A more realistic target would be to prohibit certain types of anti-choice activism. Over 150 so-called “crisis pregnancy centres” exist in Canada, and their main job is to prevent women from having abortions. Tactics used may include deception, misinformation, shaming and guilting, scare-mongering, shock tactics, invasion of privacy, and proselytizing. (To combat the deception of CPCs, two U.S. cities have recently passed laws requiring CPCs to post signs informing clients they don’t offer or refer for abortion or contraception.)

 Also, anti-choice protesters engage in so-called “sidewalk counselling,” which involves accosting women as they enter abortion clinics. Too often, protesters use aggressive and hateful language, such as telling women they are murderers and threatening them with hellfire if they get an abortion.

A law against coerced childbirth would be a great opportunity to put a stop to some of the most egregious violations of women’s integrity perpetrated by the anti-choice movement.

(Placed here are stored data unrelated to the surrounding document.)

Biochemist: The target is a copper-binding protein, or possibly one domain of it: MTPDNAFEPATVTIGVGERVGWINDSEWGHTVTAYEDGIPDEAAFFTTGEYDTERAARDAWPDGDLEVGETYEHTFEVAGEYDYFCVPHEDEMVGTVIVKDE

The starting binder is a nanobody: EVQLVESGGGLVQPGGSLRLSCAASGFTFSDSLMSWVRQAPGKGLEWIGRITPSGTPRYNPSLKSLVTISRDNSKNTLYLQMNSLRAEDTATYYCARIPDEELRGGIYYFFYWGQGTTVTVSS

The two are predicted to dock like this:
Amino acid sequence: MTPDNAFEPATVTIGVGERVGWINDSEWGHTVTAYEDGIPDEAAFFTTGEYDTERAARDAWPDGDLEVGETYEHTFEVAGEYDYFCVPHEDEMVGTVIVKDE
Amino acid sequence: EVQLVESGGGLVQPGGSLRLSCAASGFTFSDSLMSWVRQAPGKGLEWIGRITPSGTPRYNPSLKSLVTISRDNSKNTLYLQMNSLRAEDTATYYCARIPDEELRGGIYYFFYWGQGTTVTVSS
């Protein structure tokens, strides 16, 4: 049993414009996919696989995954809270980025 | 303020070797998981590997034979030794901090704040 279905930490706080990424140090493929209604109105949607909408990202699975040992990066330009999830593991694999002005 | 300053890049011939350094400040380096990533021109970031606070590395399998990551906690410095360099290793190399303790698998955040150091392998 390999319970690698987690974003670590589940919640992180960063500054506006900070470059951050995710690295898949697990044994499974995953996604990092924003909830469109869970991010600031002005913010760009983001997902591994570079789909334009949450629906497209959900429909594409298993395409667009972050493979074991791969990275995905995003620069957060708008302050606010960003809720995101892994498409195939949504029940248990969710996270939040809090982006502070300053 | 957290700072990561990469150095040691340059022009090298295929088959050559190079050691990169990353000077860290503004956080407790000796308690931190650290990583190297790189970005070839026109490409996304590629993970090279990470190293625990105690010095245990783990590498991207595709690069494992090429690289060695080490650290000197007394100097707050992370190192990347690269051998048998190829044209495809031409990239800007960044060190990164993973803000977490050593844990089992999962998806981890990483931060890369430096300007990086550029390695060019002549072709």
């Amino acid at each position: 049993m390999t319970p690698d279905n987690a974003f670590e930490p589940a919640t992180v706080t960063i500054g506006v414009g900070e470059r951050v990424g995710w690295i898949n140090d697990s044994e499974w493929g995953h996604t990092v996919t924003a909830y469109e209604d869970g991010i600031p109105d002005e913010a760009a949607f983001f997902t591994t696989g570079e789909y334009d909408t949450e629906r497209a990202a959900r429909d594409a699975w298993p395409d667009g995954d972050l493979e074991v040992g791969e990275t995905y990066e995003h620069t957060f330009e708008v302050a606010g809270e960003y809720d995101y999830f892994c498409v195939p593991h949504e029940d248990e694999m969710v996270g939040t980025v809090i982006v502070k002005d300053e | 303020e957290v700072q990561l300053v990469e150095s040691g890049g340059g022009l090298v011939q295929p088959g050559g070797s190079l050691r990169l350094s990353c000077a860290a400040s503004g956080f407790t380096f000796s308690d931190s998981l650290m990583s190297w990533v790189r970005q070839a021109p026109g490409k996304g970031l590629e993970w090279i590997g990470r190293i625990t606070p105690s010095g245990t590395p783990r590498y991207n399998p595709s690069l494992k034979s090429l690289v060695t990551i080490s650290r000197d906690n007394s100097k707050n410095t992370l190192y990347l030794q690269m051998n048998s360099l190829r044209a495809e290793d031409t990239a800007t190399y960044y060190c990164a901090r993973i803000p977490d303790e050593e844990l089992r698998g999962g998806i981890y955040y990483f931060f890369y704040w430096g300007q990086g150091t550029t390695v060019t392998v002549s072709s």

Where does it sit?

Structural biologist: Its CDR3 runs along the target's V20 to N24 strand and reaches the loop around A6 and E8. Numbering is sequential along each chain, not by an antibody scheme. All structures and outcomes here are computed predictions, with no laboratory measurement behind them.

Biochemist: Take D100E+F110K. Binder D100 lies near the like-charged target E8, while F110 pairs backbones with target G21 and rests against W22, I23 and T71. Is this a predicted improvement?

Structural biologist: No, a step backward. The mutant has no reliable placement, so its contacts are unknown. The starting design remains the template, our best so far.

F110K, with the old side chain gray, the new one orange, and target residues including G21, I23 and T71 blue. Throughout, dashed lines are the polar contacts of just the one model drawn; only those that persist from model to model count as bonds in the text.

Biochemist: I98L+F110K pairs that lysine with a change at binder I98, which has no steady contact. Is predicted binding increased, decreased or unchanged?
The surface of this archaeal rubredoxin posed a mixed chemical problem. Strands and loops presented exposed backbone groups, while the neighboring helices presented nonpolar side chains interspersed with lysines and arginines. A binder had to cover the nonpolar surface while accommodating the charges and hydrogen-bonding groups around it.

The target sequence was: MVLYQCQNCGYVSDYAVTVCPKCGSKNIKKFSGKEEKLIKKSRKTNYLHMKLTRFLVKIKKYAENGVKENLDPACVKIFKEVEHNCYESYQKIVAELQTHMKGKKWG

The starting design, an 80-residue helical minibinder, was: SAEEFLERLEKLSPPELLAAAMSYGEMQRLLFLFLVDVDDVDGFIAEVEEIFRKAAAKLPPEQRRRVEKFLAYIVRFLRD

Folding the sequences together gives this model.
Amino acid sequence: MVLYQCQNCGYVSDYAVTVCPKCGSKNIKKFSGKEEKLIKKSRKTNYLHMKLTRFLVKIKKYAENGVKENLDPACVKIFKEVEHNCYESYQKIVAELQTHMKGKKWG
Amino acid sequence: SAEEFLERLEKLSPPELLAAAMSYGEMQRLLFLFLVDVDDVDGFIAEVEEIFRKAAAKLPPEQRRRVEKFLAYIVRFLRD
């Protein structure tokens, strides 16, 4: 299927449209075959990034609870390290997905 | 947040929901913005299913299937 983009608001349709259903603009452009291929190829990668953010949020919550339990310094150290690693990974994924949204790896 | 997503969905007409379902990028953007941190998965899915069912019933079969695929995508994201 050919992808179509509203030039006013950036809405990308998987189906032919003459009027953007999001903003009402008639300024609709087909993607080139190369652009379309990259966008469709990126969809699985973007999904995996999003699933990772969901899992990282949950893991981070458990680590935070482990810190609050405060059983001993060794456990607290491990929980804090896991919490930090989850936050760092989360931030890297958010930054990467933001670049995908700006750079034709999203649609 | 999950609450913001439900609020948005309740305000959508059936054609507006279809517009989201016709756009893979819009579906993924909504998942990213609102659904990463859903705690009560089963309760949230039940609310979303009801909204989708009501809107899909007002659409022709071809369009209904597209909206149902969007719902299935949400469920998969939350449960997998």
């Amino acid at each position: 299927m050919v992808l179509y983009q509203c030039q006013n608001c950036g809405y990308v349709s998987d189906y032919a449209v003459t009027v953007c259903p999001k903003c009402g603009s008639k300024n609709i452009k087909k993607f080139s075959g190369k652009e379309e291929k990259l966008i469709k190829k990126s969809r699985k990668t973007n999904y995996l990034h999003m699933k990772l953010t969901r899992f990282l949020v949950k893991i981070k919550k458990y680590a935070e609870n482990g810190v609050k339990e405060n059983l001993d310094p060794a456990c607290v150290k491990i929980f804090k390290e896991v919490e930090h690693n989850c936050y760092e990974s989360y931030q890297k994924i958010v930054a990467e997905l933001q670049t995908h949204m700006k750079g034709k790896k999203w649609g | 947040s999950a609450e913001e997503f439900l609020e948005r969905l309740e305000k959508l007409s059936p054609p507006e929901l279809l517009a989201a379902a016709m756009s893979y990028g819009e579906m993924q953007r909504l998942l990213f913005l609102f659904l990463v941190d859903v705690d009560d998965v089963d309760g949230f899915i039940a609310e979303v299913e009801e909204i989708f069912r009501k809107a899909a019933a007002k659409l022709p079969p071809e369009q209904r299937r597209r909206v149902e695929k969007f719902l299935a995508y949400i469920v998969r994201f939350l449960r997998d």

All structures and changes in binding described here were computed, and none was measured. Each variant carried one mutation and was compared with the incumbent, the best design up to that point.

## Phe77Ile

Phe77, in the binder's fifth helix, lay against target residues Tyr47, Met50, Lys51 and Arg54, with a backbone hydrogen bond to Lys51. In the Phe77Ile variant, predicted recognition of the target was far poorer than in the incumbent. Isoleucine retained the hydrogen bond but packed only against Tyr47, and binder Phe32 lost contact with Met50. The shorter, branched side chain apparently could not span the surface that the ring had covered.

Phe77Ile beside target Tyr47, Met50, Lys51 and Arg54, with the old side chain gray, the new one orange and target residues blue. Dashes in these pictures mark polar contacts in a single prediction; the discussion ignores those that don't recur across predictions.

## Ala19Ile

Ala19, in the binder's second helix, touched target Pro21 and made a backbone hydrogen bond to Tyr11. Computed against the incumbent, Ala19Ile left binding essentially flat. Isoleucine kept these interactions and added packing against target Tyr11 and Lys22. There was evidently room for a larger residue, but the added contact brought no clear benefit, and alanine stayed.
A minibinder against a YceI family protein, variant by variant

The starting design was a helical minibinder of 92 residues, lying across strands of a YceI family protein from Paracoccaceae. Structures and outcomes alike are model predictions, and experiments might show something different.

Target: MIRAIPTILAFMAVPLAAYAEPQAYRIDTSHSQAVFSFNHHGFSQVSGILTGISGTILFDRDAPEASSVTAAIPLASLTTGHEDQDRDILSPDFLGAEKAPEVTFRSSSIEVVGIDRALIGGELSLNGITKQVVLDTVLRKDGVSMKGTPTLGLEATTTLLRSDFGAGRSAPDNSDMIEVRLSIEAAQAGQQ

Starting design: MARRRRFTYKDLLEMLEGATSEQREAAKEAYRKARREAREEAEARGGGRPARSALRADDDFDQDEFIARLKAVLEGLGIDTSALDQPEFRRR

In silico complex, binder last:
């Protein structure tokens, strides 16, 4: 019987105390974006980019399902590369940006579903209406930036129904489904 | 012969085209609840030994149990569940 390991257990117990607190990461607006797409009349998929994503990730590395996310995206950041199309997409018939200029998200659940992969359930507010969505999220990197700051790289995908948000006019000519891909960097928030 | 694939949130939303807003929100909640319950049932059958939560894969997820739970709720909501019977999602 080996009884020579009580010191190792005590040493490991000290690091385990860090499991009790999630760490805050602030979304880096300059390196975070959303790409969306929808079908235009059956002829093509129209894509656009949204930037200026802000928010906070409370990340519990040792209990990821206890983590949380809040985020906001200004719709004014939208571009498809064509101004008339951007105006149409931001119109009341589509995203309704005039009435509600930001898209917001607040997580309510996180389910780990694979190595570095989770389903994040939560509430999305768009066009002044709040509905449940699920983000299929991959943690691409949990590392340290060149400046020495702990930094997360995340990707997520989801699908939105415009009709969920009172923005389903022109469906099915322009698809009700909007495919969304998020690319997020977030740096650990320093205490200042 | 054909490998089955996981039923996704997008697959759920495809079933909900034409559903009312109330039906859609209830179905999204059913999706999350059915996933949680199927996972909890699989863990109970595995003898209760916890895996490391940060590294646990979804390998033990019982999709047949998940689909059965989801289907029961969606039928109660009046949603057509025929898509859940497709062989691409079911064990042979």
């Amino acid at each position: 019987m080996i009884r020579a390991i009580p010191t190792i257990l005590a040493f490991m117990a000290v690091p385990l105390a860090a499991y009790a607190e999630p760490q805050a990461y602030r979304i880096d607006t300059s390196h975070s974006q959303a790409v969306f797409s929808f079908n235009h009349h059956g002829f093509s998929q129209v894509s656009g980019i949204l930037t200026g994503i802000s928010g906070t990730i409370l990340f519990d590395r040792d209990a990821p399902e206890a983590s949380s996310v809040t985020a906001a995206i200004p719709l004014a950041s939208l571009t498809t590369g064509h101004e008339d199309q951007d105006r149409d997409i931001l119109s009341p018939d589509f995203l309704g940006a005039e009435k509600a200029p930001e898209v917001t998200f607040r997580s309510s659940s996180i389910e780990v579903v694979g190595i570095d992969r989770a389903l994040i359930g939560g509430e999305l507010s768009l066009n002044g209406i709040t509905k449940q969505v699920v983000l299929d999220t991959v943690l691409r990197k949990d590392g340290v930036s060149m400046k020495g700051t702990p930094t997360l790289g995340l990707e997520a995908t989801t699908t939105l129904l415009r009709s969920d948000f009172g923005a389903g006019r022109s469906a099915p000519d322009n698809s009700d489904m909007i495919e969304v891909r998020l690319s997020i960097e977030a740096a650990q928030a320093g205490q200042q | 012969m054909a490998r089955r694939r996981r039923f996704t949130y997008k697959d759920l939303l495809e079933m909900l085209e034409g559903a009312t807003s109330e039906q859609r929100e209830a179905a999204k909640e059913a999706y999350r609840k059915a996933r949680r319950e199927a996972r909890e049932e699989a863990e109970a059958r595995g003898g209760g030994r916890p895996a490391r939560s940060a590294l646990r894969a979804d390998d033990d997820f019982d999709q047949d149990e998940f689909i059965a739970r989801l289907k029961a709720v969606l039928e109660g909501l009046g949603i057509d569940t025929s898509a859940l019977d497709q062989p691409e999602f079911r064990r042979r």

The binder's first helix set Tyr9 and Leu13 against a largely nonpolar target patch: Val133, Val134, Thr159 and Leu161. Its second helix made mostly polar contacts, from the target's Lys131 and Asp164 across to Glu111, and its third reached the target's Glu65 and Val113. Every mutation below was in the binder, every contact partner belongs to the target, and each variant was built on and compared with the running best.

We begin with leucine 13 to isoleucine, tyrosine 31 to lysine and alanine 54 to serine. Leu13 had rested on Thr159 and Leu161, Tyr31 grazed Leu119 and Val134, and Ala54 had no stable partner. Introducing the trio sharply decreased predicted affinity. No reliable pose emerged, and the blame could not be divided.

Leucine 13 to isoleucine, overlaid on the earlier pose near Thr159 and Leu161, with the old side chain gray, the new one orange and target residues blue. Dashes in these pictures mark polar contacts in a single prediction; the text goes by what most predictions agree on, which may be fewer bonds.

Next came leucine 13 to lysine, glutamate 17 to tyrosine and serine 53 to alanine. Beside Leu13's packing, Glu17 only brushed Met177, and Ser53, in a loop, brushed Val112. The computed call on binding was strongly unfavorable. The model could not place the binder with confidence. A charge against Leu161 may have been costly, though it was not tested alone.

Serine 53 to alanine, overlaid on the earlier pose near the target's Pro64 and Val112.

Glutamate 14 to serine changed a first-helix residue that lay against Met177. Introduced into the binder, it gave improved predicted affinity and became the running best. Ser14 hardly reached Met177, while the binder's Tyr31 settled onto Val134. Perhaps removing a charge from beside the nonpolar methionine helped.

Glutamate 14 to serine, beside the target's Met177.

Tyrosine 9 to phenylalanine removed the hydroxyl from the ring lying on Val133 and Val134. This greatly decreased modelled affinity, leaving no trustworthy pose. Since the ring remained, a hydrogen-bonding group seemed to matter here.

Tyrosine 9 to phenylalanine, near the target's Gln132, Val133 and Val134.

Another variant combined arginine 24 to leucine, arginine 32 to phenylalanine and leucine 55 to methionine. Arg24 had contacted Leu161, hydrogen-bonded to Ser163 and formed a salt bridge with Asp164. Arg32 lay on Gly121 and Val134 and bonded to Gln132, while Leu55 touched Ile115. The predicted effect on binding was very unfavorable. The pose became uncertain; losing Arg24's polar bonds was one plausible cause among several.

Other reasons why Bill C510 is not needed or is suspect:

  • The bill is mostly redundant because threats and illegal acts are already illegal under the Criminal Code.
  • Counselors already screen for possible coercion in women seeking abortion. Abortion clinics do not perform abortions on women who are conflicted or being coerced.
  • The bill patronizes women by implying they are frequently coerced into abortion, but the vast majority of women make their own decision to have an abortion and take responsibility for it.
  • If the intent is really to protect women from abusive partners, we need better solutions than this bill. Women’s safety and security is best assured by helping them win equality and autonomy (e.g., with pay equity, affordable childcare, legal aid, and other programs).
  • The law would have a chilling and intimidating effect on abortion providers because it would likely be used mostly against them. The anti-choice movement falsely believes that clinics coerce women into abortions, which may encourage frivolous charges under this bill, and harassment and violence against providers.
  • Who decides when a line is crossed into illegal threats? How would proof of coercion be obtained in such circumstances?
  • The bill is motivated by anti-choice sentiment, not by concern for women. Not only was it introduced by an anti-choice MP, it is strongly supported by anti-choice activists, and refers to a fetus as a “child.” This bill is an attempt to reintroduce the notion of fetal rights through indirect means, by presenting abortion as a social harm to be criminalized.
  • The bill’s rationale – the 2007 murder of a pregnant woman from Winnipeg – has been misrepresented. Bruinooge claims that Roxanne Fernando was murdered because she refused to have an abortion, but the murderer himself, his lawyer, and the Crown prosecutor all agree that this was not the motive.